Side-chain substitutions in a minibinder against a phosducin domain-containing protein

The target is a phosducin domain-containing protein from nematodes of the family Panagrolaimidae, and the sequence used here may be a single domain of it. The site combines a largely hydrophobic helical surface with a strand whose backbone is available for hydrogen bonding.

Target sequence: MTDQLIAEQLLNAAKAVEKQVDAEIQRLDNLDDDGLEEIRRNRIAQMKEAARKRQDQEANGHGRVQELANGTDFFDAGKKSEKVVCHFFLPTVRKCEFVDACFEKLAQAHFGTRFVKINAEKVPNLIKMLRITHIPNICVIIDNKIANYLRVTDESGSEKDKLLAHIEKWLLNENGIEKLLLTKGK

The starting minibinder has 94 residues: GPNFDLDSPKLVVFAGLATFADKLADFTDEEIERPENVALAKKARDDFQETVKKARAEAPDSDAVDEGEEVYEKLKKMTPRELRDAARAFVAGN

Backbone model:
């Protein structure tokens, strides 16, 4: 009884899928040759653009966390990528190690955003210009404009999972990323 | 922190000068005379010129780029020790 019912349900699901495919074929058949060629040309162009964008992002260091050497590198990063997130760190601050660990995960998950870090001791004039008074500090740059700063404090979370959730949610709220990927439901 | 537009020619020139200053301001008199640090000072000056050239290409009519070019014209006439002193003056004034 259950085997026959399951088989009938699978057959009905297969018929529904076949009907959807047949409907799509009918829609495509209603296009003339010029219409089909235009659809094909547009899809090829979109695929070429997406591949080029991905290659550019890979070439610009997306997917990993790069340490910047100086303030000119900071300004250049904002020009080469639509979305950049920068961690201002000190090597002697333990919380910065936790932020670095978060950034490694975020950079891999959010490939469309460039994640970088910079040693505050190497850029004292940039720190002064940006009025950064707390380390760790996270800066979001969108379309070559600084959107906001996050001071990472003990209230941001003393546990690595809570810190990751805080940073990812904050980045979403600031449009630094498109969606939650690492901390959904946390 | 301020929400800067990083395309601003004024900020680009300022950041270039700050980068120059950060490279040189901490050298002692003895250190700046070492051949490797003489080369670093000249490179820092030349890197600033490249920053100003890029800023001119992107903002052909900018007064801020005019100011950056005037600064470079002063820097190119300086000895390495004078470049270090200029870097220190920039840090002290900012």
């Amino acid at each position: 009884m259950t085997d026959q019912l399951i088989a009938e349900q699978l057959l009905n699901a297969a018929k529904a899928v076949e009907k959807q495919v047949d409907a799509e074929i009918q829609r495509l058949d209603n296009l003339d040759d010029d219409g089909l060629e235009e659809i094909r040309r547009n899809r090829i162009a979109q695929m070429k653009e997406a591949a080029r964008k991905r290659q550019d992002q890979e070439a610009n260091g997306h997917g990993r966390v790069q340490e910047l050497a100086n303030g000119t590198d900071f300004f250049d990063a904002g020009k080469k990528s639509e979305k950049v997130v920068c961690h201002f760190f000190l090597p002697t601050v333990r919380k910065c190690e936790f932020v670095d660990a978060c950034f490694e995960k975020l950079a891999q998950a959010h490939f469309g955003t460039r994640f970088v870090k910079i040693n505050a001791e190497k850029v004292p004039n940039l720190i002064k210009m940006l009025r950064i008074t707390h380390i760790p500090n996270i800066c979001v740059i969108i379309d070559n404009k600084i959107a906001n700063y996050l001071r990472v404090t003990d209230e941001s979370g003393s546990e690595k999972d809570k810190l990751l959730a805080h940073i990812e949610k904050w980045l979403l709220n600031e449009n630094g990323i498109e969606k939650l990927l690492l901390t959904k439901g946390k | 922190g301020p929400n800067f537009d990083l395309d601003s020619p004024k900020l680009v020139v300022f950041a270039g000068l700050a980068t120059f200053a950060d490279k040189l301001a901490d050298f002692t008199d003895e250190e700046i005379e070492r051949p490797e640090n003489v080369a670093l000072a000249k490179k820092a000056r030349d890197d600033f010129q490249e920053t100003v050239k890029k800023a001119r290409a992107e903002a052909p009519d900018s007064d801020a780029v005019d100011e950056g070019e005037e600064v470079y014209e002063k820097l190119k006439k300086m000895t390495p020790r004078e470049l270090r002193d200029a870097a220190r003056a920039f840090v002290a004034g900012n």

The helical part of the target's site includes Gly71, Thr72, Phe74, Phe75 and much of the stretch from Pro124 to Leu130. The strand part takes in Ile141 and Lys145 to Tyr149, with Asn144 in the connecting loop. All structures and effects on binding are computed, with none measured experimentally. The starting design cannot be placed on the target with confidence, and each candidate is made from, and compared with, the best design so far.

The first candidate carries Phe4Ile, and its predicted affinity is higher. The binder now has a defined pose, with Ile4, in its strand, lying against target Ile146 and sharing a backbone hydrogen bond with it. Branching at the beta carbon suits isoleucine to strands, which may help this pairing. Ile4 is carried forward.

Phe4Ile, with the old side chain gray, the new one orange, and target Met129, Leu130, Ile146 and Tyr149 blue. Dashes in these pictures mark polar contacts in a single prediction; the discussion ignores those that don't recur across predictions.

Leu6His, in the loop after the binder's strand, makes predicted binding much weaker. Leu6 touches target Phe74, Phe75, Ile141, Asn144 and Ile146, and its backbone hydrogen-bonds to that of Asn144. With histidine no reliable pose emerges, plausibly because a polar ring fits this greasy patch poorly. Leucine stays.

-- TASK TO COMPLETE --
Return only the part of the records above that opens with the line containing "The first candidate" and closes with the line containing "Phe4Ile, with the", ends included.

-- RESPONSE --
The first candidate carries Phe4Ile, and its predicted affinity is higher. The binder now has a defined pose, with Ile4, in its strand, lying against target Ile146 and sharing a backbone hydrogen bond with it. Branching at the beta carbon suits isoleucine to strands, which may help this pairing. Ile4 is carried forward.

Phe4Ile, with the old side chain gray, the new one orange, and target Met129, Leu130, Ile146 and Tyr149 blue. Dashes in these pictures mark polar contacts in a single prediction; the discussion ignores those that don't recur across predictions.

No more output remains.